Roasts like this are generally preferred by those who have a soft-spot for intense brightness (coffee coffee for acidic) and a lighter body. Lighter roasts also tend to retain more floral and citrus notes characteristic of the coffee’s origin.
However, you should note that many elements of the typical coffee flavor profile are missing from ultra-light roasts. The buttery, caramel notes and as well as the sweeter aromatics are largely absent because they typically only develop after high-heat interacts with the sugars of the coffee.
The acidity, also referred to as “brightness,” of light roasts is a double-edged sword. On one hand, many people prefer the brighter flavor. On the other, high-acid coffees can present potential health concerns.
Acidity directly correlates to the darkness of the roast. Lighter roasts have much higher acidities, with Half City and potentially Blonde Roasts sitting at the highest levels. As the roast darkens, the beans lose their acidity, and the darkest roasts often have a pronounced bitterness.

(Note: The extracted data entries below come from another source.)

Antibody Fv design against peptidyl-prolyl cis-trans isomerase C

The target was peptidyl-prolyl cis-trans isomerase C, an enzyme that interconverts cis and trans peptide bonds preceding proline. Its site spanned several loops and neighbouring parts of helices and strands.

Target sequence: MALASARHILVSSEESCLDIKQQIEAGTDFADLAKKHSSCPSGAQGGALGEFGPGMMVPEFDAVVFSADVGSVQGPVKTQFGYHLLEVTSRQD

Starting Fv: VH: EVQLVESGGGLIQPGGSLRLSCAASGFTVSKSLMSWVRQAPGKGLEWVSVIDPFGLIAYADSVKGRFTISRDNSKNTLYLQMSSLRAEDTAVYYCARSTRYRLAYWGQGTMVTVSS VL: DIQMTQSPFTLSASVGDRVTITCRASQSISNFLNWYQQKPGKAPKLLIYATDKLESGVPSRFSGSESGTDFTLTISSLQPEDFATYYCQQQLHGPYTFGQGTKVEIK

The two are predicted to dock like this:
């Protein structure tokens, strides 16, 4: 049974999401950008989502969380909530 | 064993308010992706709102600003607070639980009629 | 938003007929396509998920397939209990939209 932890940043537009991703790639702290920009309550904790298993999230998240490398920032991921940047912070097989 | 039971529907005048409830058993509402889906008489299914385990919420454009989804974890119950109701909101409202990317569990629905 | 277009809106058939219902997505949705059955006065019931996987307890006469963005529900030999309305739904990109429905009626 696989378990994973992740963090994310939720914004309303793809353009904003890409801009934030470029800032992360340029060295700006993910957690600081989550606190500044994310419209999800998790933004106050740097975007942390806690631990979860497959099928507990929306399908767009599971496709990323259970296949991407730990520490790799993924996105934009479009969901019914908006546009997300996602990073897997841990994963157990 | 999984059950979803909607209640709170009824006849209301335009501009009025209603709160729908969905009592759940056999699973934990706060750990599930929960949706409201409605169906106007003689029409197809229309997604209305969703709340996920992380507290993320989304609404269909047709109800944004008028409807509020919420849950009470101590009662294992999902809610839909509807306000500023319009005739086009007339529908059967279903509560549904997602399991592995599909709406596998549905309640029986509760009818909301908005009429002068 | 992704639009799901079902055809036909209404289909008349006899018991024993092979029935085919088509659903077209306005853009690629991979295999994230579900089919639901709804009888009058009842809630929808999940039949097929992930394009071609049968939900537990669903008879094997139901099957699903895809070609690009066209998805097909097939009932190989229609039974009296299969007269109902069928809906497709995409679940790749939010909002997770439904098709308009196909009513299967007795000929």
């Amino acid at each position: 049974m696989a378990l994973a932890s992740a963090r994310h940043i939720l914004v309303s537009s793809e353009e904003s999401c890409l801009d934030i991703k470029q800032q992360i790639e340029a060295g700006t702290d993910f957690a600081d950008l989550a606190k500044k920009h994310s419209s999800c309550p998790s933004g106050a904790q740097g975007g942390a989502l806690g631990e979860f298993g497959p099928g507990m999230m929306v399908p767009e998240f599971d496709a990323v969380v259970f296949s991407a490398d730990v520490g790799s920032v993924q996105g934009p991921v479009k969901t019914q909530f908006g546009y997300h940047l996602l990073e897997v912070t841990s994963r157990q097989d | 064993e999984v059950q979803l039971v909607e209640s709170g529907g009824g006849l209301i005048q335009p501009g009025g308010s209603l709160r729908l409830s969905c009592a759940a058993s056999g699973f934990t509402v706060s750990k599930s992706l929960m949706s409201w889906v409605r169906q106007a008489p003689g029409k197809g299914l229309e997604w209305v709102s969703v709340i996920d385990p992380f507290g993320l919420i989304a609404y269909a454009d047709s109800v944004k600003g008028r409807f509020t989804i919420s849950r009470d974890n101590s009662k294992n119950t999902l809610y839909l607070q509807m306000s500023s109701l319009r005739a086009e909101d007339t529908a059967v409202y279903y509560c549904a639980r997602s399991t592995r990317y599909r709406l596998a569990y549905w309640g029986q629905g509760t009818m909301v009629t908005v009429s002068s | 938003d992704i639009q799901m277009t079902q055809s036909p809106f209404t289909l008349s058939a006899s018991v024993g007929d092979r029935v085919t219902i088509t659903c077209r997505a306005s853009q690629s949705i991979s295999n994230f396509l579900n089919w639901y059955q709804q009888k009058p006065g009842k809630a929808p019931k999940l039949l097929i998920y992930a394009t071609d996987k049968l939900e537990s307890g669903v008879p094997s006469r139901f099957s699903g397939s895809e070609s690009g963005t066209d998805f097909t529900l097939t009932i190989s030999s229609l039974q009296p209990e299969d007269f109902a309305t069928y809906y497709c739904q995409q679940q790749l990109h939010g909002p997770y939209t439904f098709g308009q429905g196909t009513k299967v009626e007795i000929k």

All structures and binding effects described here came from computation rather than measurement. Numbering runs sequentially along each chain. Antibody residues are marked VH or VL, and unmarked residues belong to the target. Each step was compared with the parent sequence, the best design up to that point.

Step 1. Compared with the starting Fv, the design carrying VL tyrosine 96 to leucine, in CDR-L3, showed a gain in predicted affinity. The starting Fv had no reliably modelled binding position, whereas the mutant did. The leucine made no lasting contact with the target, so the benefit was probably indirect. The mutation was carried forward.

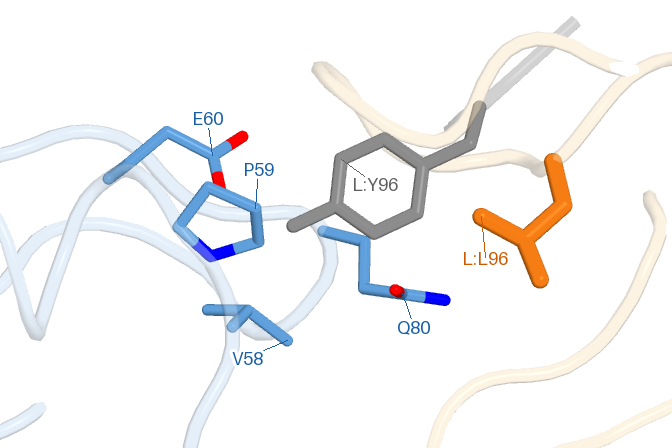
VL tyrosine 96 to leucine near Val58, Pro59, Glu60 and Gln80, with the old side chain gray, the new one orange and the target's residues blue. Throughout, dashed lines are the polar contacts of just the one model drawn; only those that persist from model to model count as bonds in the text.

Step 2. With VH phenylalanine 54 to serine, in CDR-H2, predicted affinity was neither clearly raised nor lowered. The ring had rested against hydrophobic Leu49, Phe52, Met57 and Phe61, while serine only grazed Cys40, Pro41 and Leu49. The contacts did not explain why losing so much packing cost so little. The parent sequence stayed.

Dark roasts, with their very mild acidity, tend to score similarly on the pH scale to milk. Also, plain black coffee tends to be near same level as bananas. On the other hand, blonde roasts score between roasts that have unripe beans and tomato juice. So that’s a pretty huge difference!
Is it healthy?
The short answer is not really. Many people actively avoid high-acid coffee due to the averse health effects, instead opting for specifically low-acid coffees. Or, some even use eggshells to reduce a coffee’s acidity. Furthermore, having an overly acidic diet promotes a plethora of not-so-desirable effects on several systems of the body.
Some metabolic reactions can only be completed with a specific pH. So lowering your pH by consuming a Blonde roast as your daily brew, you might be bringing some unwanted side effects onto yourself.
Obviously, some people are more sensitive to these effects than others, but here are just a few of the things that high metabolic acidity often coincides with: fatigue, poor digestion, muscle and joint pain, various fungal infections, migraines, and some types of kidney stones.
As you may know, all coffee has some health benefits in the form of antioxidants. However, research shows that Blond Roasts could potentially have more of these benefits. There is supposedly a sweet spot for antioxidants during the roasting process.
Green (unroasted) coffee beans have essentially no antioxidant properties; however the roasting process activates the chemical reactions required to make them. This makes lighter roasts a sort of sweet spot for antioxidants. Some even say that the benefits of silverskin on coffee are highest around this type of roast.
However, there isn’t much evidence to indicate that a blonde roast is significantly different from other light roasts. So while it may have more antioxidant potential than some darker roasts, it likely isn’t too far off from a City roast that has less acidity.
When looking for a blonde roast, your best bet is to just look at the beans. you’re buying. If you do genuinely want to try a blonde-like roast, you may also find it under the name half-city or cinnamon roast. However, we recommend not using roasts like these for your everyday brew.
On the other hand, if you’re already enjoying a “Blonde” roast and wanted to know more, our advice is still to check out the color of your beans. You may find that they are actually a regular light or medium roast.